This past week was a challenging one to say the least- not only due to the heavy work load and limited time but also probably made worse due to the fact that 2 of our group members fell ill. However, it was still important that we as a group stuck together and kept on track with our tasks. The main focus was still to improve the machine learning network but also to implement the model onto the Jetson Nano Development Kit.
Over the week, the team has worked hard on improving the machine learning algorithm and the countless hours of time spent on researching finally paid off after we made respectable progress from successfully implementing one of the many papers and algorithms we came across and tried. This algorithm termed C3D + LSTM [1] turned out to be a huge success taking our validation accuracy all the way up to almost 97% on 5 +1 (1 for no action) action classes from our current best of 87% using the CNN + LSTM Model we implemented last week. This algorithm is quite a novel idea with the paper only published a couple of months ago in March 2019 this year. The basic idea is that instead of extracting spatial features from frames using 2D convolution in the case of CNN + LSTM, the C3D + LSTM uses a 3D convolution method to extract spatio-temporal features from a video clip of frames which is then passed into the LSTM to understand the evolution of these features before making a decision on what class of action the video clip contains. This novel trick certainly improved the accuracy of the model as temporal features are now learnt for the LSTM to better decipher the temporal evolution of these features. This is extremely crucial in our use case as hand signs have relatively similar spatial features and what the neural network requires to make improved predictions are the learned spatio-temporal features of the input video. This explains why the accuracy was bumped up to a whole new level using the C3D + LSTM algorithm.
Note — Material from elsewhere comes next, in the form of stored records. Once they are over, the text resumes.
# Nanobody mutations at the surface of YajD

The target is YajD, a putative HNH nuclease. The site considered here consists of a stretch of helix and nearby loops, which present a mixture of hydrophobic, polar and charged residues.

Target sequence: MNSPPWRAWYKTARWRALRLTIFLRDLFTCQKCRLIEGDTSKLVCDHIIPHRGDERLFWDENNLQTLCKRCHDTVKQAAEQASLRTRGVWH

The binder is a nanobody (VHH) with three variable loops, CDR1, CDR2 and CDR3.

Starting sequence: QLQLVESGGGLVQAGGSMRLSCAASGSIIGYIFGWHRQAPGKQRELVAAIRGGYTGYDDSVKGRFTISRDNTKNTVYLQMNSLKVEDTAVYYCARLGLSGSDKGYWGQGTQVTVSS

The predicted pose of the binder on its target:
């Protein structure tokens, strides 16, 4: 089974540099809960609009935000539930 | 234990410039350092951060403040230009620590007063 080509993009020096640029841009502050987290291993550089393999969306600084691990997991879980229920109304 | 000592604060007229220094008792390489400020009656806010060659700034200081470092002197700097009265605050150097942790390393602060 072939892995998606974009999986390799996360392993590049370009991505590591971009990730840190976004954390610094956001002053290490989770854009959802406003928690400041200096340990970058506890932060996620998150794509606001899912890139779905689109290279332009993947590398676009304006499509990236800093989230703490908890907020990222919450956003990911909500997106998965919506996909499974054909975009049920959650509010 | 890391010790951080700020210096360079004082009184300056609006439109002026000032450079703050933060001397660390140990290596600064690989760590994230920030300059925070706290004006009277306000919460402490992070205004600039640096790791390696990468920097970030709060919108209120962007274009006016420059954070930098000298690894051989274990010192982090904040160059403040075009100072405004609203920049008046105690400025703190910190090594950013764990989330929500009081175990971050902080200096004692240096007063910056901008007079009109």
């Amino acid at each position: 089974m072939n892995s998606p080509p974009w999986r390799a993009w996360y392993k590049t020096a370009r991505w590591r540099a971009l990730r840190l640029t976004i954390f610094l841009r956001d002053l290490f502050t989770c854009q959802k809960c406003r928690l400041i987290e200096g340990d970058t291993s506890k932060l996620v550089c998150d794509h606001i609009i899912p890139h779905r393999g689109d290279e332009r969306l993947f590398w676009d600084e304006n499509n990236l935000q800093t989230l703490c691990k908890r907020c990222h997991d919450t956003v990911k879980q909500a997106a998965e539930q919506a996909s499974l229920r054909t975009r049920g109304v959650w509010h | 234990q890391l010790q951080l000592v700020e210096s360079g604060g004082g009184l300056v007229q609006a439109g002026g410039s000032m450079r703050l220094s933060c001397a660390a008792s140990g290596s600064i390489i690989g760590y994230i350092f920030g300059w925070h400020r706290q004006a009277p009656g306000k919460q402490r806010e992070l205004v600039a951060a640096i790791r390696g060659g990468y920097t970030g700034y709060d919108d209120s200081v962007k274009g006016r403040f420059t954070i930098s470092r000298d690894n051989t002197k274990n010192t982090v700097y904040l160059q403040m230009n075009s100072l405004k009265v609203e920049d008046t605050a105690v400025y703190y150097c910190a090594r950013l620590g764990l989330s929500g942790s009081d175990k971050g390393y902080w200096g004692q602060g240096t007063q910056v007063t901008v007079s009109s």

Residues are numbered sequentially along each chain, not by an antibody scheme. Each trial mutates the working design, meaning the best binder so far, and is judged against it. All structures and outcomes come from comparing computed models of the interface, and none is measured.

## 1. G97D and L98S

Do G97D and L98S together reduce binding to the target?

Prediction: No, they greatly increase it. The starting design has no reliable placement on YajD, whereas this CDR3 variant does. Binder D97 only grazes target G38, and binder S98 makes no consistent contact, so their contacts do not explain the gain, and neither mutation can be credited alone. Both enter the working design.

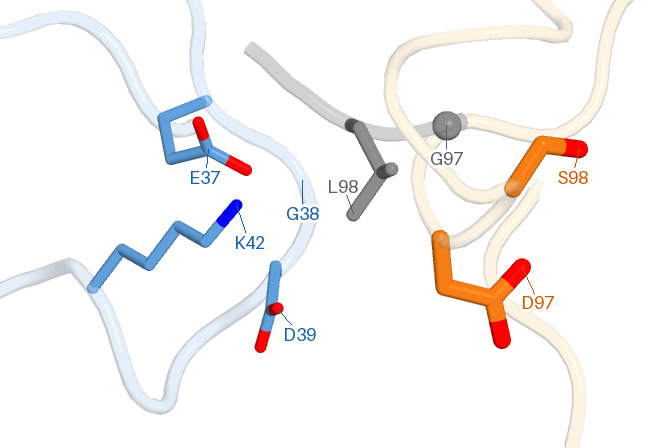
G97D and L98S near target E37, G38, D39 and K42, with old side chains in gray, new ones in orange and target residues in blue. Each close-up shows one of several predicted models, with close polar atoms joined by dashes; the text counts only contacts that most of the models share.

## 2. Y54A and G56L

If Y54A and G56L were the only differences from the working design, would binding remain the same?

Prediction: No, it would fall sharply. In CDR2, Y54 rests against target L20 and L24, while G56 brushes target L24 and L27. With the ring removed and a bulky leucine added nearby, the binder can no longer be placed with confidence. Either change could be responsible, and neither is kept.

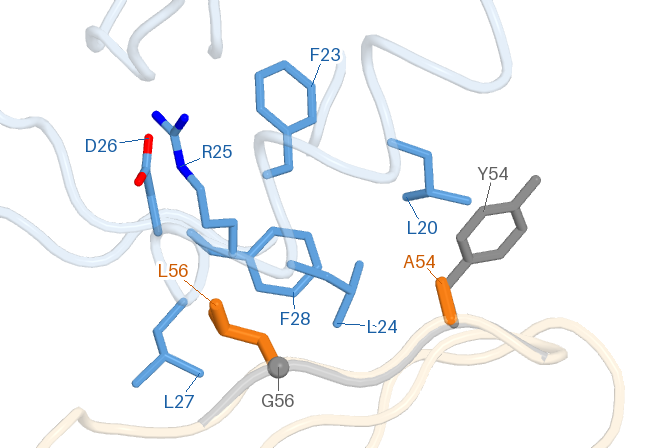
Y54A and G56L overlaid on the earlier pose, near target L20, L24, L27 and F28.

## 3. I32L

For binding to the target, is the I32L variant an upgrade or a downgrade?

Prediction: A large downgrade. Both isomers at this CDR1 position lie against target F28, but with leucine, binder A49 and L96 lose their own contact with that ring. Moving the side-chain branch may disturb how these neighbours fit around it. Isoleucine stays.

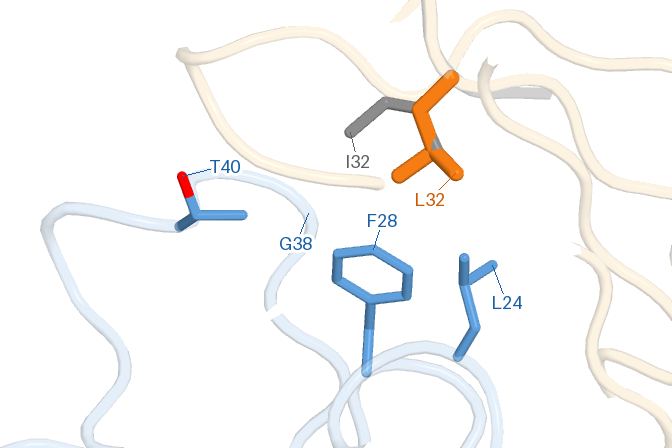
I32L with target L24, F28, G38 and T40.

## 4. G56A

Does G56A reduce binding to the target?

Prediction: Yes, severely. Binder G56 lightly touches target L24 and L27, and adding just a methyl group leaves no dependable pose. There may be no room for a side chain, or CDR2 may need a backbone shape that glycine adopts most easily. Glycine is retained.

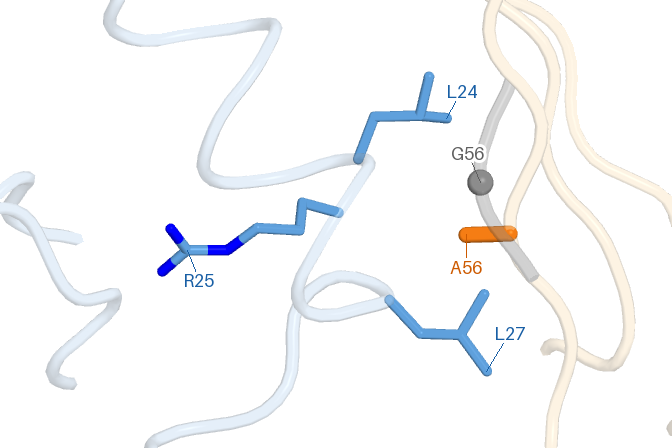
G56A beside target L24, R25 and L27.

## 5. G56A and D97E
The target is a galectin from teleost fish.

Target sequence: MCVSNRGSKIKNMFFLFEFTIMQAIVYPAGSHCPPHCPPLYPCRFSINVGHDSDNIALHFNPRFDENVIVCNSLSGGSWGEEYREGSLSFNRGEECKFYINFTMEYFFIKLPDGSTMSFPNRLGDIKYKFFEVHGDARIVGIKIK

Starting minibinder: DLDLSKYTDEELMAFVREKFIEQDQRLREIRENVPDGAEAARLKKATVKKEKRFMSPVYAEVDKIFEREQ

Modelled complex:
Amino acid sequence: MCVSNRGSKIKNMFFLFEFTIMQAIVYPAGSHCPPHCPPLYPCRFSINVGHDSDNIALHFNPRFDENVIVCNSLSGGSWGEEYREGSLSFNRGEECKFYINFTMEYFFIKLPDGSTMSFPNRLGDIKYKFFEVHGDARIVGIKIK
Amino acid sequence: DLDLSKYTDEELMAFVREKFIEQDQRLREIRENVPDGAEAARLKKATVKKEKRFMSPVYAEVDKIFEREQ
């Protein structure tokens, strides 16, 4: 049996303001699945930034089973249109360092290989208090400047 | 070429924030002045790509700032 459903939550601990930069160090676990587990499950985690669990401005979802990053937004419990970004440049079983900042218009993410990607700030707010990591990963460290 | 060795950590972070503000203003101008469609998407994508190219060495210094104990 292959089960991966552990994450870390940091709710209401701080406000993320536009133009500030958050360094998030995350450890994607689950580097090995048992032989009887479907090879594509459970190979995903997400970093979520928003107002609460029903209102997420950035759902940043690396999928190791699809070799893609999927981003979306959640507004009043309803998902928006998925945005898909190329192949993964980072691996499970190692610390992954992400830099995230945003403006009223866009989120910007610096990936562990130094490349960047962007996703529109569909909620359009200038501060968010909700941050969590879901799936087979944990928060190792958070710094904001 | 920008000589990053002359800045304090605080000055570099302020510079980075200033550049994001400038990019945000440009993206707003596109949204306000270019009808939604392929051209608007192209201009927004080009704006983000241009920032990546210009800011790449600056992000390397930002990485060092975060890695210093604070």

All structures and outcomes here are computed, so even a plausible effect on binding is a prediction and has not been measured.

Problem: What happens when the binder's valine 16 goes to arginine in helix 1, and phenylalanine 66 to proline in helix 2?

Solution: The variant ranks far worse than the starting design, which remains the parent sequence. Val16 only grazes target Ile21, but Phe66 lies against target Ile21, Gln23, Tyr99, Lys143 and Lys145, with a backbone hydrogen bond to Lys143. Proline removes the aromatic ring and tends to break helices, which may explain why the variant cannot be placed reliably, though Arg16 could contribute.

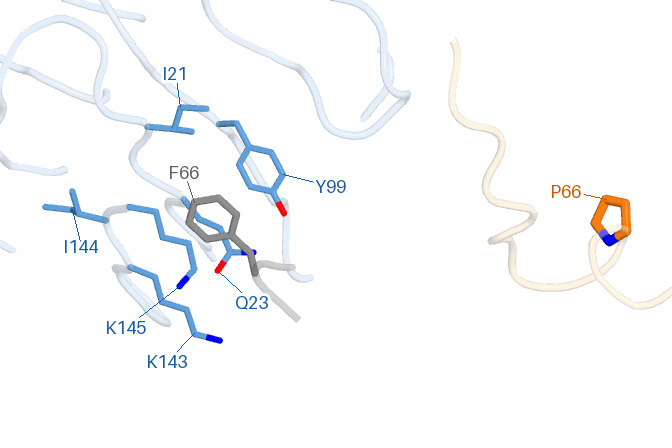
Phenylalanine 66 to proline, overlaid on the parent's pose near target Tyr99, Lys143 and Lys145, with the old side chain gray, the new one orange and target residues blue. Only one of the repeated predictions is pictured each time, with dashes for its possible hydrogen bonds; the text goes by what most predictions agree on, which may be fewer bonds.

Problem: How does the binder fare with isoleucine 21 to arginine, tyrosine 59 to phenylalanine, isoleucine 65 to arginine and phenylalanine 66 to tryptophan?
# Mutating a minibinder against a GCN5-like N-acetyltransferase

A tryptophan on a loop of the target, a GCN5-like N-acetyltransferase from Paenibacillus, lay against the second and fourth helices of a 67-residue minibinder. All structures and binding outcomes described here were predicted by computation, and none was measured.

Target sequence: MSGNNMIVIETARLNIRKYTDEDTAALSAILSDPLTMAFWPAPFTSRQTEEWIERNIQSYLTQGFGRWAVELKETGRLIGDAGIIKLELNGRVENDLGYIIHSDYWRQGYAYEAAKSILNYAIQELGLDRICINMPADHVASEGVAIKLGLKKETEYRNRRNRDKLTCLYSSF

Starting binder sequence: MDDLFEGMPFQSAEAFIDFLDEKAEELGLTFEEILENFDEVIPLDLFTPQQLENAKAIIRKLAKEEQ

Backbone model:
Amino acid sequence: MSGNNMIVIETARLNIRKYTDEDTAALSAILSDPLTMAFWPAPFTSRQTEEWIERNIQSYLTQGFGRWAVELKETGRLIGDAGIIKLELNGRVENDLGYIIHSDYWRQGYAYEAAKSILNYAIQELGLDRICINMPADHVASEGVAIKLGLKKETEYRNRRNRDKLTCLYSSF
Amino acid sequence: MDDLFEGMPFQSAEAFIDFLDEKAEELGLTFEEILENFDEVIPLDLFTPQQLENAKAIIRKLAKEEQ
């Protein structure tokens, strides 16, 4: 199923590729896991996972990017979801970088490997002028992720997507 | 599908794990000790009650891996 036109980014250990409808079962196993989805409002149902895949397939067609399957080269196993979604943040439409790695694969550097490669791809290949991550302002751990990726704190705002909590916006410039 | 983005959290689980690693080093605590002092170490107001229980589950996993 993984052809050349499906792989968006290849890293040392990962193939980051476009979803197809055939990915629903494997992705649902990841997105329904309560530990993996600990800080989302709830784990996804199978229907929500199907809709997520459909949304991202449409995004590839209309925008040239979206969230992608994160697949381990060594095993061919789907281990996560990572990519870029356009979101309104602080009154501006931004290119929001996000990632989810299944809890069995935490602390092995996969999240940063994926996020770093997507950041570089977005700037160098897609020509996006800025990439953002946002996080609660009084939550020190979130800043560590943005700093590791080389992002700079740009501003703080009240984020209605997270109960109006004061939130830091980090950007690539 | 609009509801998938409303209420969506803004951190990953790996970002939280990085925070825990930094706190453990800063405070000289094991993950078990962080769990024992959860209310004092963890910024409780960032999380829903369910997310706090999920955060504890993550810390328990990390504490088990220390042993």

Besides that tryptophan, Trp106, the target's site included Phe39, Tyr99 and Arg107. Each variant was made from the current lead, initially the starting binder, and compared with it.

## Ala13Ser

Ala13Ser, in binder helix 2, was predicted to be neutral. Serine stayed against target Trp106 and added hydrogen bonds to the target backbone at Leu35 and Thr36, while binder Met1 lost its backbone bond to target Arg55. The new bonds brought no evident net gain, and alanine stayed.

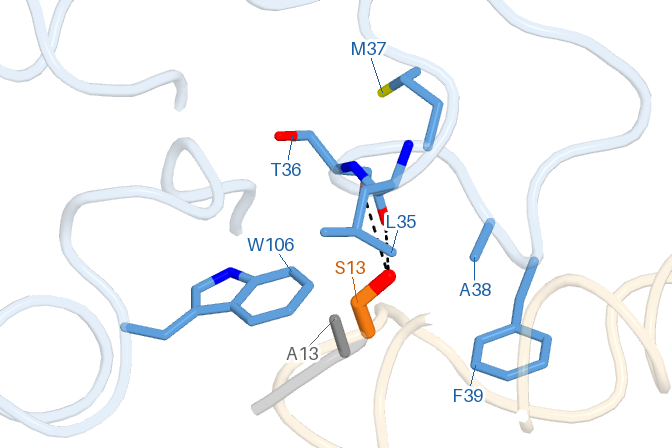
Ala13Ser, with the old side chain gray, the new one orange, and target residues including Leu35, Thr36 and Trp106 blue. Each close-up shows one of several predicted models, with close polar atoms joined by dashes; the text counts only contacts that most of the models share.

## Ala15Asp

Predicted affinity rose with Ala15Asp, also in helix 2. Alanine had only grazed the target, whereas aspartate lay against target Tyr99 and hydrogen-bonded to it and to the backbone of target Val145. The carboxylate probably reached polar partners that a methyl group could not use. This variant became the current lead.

We also began processing our data to make it more suitable for training the neural network. As our training data still lacks diversity, we had to adjust the composition of training data by removing some videos to ensure the model does not overfit on our (the 3 group members who were involved in creating the dataset) videos. Currently, 33% of the videos in our training data are diverse (ie not from the 3 group members), a percentage that we aim to increase in the coming week by getting more data from members of the public. We did this by creating different datasets (training and validation sets) with different amounts of diversity. In the coming week, we aim to quantify how the amount of diversity in the training or validation set affects the accuracy of the model.
Additionally, the General Purpose Input Output (GPIO) interface was successfully set up on the Jetson this week, with the aim of being able to integrate external peripherals such as buttons and various ambient sensors. This was done so by following an online guide on the Python Package Index [2] (PyPI) website. The next step will be to implement the buttons such that when the user presses a button, a comforting preset phrase will be said by Waldo. Ambient sensors, such as light intensity sensors and microphones will then be incorporated, where the data recorded will be stored as a backlog for analysis by medical professionals.
Finally, we also completed the leaflet this week, which is one of our deliverables for this project. The task is to design and produce a 2pp A4 leaflet to introduce Waldo as a product and also provide a platform to explain our engineering solution to an interested but non-expert audience such as a potential investors. The leaflet was a challenge as we had to balance the need to provide pertinent information with the limited space afforded by its 2 sides.